Una vez, alguien propuso que el 1 de enero podría ser una buena fecha, comienzo de muchas cosas, por enredarte en una tendencia positiva, vital, esperanzadora. Pero Manuel apretó tanto los dientes del tenedor contra el plato ante esta propuesta que rápidamente el tema fue olvidado por todos.

A veces la discusión se volvía tan tonta, intensa y laberíntica, buscando en calendarios, inventando rimas o nombres parecidos, jugando a eruditos y encontrando santos donde otros veían agujeros negros, que nos sentíamos ridículos. Y tú preguntabas entonces, ¿qué necesidad tenéis de darme una fiesta sólo por el nombre que me dieron mis padres al nacer? Añadías, siempre en ese momento, que la fortuna te podría haber metido en Juan, que Tomás te podría haber embaucado o Jorge haberte palmeado las nalgas en tu primer llanto. Nos reíamos todos de tus ironías y suspirábamos por no encontrar una solución perfecta.

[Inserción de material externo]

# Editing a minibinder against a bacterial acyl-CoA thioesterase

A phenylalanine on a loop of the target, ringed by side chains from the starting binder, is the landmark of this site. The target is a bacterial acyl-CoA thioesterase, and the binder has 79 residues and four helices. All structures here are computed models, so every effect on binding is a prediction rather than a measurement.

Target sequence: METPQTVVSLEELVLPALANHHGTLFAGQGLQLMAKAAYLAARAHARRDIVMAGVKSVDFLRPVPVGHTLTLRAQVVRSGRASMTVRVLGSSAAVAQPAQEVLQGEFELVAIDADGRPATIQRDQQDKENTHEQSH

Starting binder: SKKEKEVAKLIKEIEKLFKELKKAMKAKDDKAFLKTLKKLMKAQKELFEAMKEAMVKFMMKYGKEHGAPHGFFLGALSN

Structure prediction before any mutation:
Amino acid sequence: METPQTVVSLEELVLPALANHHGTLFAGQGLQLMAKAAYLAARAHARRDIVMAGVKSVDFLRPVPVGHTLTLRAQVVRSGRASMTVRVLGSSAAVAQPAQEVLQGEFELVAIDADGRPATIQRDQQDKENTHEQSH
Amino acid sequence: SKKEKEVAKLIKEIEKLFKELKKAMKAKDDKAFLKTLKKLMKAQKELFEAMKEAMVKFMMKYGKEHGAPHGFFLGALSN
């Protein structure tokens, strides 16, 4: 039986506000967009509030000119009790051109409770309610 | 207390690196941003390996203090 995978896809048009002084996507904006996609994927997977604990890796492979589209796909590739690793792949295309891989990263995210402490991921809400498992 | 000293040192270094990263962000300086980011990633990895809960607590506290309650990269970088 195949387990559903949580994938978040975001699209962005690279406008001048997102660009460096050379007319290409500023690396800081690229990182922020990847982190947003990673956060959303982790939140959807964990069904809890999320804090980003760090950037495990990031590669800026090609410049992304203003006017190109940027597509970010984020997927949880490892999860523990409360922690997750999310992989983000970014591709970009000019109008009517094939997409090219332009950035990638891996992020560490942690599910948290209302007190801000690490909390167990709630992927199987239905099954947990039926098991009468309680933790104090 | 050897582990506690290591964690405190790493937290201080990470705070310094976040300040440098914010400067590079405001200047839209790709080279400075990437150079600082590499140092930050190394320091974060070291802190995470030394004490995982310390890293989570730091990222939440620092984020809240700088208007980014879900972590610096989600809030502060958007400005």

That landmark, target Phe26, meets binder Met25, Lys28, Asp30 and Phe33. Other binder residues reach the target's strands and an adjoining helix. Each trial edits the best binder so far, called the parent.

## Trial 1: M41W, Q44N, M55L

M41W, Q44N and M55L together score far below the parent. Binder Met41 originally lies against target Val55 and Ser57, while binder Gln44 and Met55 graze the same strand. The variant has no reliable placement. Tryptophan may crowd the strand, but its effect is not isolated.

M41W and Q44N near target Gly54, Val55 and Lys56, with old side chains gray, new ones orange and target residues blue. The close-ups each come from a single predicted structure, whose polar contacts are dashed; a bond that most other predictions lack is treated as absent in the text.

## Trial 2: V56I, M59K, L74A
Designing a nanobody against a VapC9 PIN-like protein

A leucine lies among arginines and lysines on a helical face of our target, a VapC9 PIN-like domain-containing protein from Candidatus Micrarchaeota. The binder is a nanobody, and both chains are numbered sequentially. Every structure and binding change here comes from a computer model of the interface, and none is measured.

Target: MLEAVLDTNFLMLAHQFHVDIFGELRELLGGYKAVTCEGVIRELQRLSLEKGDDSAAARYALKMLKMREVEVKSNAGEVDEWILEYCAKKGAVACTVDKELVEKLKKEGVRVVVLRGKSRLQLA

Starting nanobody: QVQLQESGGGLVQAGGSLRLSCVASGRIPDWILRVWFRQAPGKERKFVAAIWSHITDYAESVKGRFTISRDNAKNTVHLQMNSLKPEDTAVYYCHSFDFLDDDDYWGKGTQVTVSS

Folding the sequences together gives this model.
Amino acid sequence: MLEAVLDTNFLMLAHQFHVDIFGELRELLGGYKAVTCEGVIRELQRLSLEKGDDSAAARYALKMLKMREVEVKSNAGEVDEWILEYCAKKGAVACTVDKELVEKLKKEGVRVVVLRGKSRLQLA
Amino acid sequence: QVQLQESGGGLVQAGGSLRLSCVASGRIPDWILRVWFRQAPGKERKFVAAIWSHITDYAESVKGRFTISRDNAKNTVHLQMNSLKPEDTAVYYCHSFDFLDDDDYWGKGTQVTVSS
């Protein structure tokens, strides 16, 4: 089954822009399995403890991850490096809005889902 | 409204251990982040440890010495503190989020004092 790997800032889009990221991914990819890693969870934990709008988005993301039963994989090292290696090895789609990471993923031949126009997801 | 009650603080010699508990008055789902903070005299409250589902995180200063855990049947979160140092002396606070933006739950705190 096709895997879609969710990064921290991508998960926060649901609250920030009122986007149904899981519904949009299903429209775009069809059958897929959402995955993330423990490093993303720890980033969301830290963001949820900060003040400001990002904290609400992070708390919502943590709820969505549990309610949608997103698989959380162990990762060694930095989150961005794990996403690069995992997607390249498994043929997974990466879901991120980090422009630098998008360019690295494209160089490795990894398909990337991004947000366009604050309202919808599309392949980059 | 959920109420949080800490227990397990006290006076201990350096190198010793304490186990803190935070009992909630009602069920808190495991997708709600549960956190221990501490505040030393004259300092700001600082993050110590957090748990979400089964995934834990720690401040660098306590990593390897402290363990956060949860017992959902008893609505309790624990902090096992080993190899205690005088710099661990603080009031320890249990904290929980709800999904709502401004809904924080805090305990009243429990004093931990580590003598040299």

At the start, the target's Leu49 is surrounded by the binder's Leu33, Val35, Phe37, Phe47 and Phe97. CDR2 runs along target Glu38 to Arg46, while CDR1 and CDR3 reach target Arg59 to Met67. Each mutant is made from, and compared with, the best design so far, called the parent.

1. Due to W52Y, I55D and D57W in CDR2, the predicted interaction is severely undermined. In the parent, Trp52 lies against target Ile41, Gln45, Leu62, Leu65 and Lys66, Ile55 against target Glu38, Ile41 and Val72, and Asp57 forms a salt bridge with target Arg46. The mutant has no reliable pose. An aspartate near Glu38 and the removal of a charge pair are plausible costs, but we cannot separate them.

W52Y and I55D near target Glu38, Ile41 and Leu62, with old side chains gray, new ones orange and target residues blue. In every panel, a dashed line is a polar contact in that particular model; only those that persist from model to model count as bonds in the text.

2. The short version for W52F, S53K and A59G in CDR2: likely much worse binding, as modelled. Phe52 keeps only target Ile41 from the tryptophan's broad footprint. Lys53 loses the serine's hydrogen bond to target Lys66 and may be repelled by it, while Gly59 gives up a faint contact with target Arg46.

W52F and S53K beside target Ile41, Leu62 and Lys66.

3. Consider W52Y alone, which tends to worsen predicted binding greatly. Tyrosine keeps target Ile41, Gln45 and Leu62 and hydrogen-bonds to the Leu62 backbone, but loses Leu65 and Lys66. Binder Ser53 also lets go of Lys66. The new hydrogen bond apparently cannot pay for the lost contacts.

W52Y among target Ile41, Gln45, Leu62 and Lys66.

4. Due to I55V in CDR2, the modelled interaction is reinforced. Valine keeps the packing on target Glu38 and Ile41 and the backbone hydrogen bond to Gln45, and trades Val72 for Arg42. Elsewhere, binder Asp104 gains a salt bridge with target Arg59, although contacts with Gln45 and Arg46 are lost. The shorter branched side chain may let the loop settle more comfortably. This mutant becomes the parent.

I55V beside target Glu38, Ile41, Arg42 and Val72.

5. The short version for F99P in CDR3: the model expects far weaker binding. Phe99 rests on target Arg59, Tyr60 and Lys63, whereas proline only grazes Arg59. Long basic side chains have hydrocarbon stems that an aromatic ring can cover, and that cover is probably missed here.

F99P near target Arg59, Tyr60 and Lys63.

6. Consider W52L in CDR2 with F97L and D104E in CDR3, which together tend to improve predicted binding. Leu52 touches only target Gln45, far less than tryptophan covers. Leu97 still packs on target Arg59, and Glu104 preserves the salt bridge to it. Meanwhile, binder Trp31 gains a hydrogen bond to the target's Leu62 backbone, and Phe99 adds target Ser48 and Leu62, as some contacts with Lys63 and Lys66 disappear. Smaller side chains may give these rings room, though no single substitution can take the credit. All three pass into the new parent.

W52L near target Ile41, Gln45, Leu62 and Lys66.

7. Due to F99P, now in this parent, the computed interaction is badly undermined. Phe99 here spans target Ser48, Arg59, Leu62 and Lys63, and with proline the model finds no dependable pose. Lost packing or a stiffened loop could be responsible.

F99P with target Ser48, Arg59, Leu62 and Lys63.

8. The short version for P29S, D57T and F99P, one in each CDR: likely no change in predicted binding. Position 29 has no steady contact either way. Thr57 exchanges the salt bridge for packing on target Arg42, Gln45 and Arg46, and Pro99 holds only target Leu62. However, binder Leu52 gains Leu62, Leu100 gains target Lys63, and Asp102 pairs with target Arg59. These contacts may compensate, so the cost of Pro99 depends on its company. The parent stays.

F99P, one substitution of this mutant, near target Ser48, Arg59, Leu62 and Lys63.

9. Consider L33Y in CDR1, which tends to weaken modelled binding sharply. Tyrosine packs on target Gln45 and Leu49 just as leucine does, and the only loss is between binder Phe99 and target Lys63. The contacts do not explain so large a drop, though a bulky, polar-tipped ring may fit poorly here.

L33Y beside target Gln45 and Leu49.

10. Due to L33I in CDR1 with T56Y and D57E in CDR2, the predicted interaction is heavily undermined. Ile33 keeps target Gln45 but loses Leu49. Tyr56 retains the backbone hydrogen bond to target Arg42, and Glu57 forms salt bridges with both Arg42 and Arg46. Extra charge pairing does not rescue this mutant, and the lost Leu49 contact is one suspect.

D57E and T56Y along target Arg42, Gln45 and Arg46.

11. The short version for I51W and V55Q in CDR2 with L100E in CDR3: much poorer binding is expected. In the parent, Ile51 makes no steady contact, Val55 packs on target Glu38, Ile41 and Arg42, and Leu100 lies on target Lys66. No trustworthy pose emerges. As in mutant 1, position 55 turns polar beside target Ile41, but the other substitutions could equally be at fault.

La realidad es que, año tras año, siempre repetimos la conversación coincidiendo con las demás celebraciones: Ana, Marta, María, Manuel… y tú has quedado relegado al chiste y las argumentaciones sentidas pero huecas. Nos creíamos egoístas por esto pero tú, en secreto, has disfrutado cada año de un regalo especial pero invisible: ser protagonista de todas las demás celebraciones. El único y diferente, el que tiene un nombre capaz de apropiarse de todos los demás. Y de todos modos, siempre te llamamos papá.